Las velas iluminaban sus rostros, pero no su dolor. Cientos de madres, abuelas, hermanas, hijas —todas buscadoras— se reunieron en el Monumento a la Revolución, ese mausoleo de promesas incumplidas, para recordar a las que ya no están: las que buscaron hasta morir, las que el narco o el Estado (a veces indistinguibles) desaparecieron por atreverse a preguntar ¿dónde están?
El acto fue silencioso, como suelen serlo los verdaderos duelos. No hubo discursos grandilocuentes, ni ofrendas florales de funcionarios compungidos, ni esa retórica vacía de “abrazos, no balazos” que tanto le gusta repetir a la clase política.
La paradoja más cruel.
México es un país donde las madres tienen que volverse detective, forense y guerrillera mediática, solo para encontrar a sus hijos. Donde el Día de la Madre no es día de flores, sino de marchas. Donde el gobierno presume “paz” mientras las fosas clandestinas se multiplican como hierba mala.
Yolanda Morán, mujer de temple y dolor, lo dijo sin temblor ni tartamudeo: “Somos invisibles para el Estado”. No hubo réplica desde Palacio. La presidenta Sheinbaum, tan pronta a los retos mediáticos, ha preferido el silencio. Y ese silencio, señora presidenta, duele más que el desdén. En las democracias simuladas, como la nuestra, ignorar a las víctimas es una forma de perpetuar el crimen.
Las que ya no buscan (porque las desaparecieron).
María Isabel Cruz. Araceli Salcedo. Norma Andrade. Nombres que deberían estar en placas de calles, no en altares de muertas. Mujeres que buscaron justicia y encontraron balas. ¿Quién las mató? Los mismos que mataron a sus hijos: un sistema que protege más a los verdugos que a las víctimas.
Y mientras, la Comisión Nacional de Búsqueda, esa oficina que debería ser trinchera, está siendo desmantelada. El Registro de Desaparecidos, una burla burocrática. Las fiscalías, llenas de cobardes que firman “archivos temporales” como si los desaparecidos fueran papeles viejos.
El minuto de silencio que nadie escuchó.
Terminó el acto con un grito: “¡Vivas se las llevaron, vivas las queremos!”. Pero en Los Pinos, en Palacio Nacional, en las cómodas butacas del poder, ese grito suena a “ruido molesto”.
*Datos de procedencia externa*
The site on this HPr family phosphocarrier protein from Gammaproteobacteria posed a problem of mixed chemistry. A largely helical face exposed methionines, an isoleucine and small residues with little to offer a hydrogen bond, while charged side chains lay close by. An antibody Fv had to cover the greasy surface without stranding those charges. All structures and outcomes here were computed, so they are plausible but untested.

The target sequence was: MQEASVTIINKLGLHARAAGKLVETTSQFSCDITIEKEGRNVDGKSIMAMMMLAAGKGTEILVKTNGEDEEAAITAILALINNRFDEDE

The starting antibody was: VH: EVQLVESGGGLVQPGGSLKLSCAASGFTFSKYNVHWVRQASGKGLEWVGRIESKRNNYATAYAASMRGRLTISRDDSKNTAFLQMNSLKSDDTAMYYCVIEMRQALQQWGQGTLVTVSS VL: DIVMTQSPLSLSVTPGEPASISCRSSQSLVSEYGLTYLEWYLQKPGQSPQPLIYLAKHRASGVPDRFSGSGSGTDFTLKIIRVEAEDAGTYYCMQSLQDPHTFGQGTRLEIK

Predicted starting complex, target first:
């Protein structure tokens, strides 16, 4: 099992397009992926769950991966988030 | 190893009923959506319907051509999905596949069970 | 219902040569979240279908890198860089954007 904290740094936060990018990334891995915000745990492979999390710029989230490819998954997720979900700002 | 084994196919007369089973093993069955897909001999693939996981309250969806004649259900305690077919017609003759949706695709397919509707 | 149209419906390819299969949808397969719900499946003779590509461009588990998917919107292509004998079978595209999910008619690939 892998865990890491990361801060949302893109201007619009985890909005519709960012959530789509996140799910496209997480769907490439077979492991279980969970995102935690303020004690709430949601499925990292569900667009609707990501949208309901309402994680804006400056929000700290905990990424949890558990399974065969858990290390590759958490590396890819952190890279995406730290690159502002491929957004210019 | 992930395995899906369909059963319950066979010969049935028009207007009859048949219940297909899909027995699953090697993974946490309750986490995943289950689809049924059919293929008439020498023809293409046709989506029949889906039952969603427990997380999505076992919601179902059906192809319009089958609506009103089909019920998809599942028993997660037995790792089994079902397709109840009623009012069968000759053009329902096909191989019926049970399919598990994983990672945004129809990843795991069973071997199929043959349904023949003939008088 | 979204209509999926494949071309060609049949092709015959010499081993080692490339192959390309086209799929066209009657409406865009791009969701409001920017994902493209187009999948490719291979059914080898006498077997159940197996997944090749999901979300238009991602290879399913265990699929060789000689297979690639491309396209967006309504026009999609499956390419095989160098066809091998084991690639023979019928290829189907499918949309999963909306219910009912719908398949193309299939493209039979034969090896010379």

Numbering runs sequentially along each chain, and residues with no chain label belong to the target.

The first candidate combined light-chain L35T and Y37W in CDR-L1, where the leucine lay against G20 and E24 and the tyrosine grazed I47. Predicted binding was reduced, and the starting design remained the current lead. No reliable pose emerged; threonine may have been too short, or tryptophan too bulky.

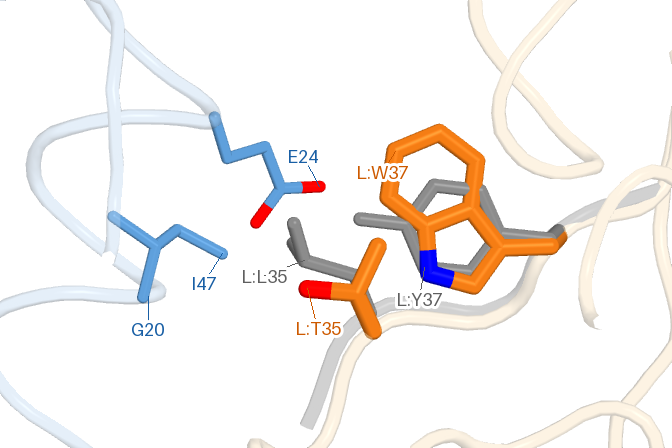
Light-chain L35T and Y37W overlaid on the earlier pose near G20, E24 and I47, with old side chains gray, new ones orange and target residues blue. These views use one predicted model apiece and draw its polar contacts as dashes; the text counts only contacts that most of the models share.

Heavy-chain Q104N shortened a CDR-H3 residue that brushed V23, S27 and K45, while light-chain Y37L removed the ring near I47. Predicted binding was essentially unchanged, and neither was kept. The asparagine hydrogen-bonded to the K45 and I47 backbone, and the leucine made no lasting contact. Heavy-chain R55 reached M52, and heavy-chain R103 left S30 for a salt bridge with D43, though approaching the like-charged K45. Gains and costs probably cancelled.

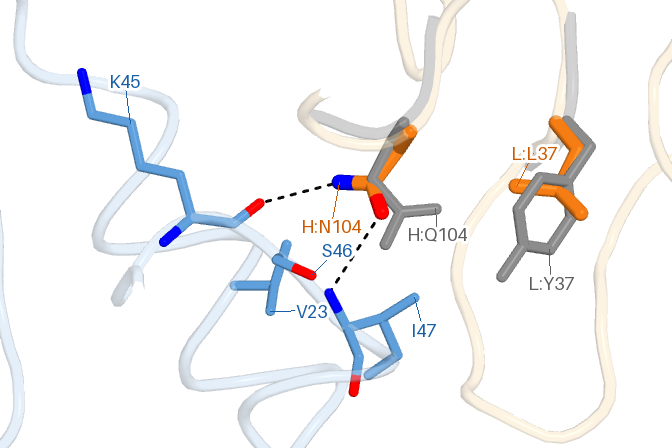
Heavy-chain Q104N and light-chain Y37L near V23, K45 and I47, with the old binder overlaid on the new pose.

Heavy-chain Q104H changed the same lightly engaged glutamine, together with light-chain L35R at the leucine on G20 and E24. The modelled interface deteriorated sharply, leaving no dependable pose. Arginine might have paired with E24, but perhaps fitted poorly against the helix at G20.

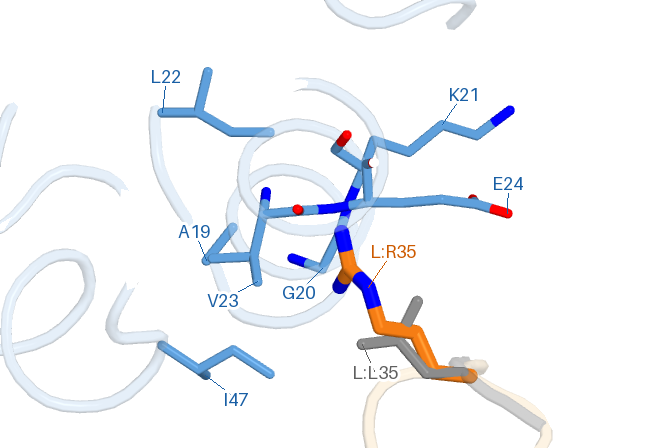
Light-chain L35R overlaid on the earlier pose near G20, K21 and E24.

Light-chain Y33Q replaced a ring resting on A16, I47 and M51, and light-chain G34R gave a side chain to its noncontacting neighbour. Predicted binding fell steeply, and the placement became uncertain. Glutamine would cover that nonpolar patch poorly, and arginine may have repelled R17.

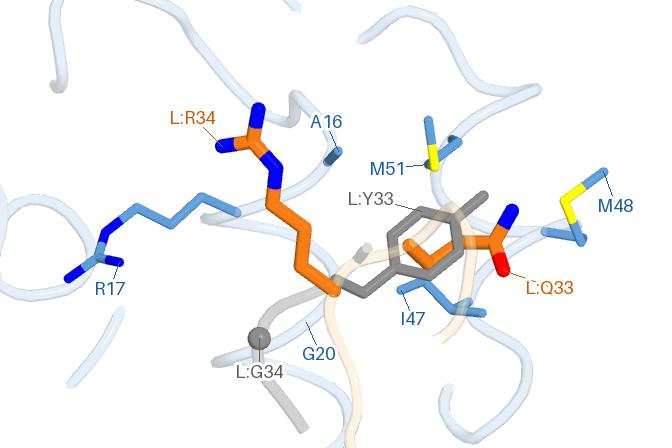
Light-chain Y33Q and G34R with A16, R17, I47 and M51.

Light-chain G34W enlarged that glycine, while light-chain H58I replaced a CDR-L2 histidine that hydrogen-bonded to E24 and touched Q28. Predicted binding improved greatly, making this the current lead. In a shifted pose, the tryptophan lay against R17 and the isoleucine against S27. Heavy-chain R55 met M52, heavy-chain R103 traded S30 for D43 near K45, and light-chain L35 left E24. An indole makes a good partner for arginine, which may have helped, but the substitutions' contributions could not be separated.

Porque este país, que se llena la boca hablando de soberanía, no es soberano para dar justicia. Que presume su “gran corazón”, pero deja que las madres escarben la tierra con las uñas. Que celebra su historia, pero borra a sus muertos.
Epílogo: Las velas se apagaron. Las madres volvieron a sus trincheras. Y el gobierno, como siempre, fingió no verlas. Pero el fuego de su rabia sigue ardiendo. Y algún día, quizá, consumirá tanto olvido.
— Manuel Buendía lo dijo mejor: “En México, la justicia llega tarde… o nunca llega”.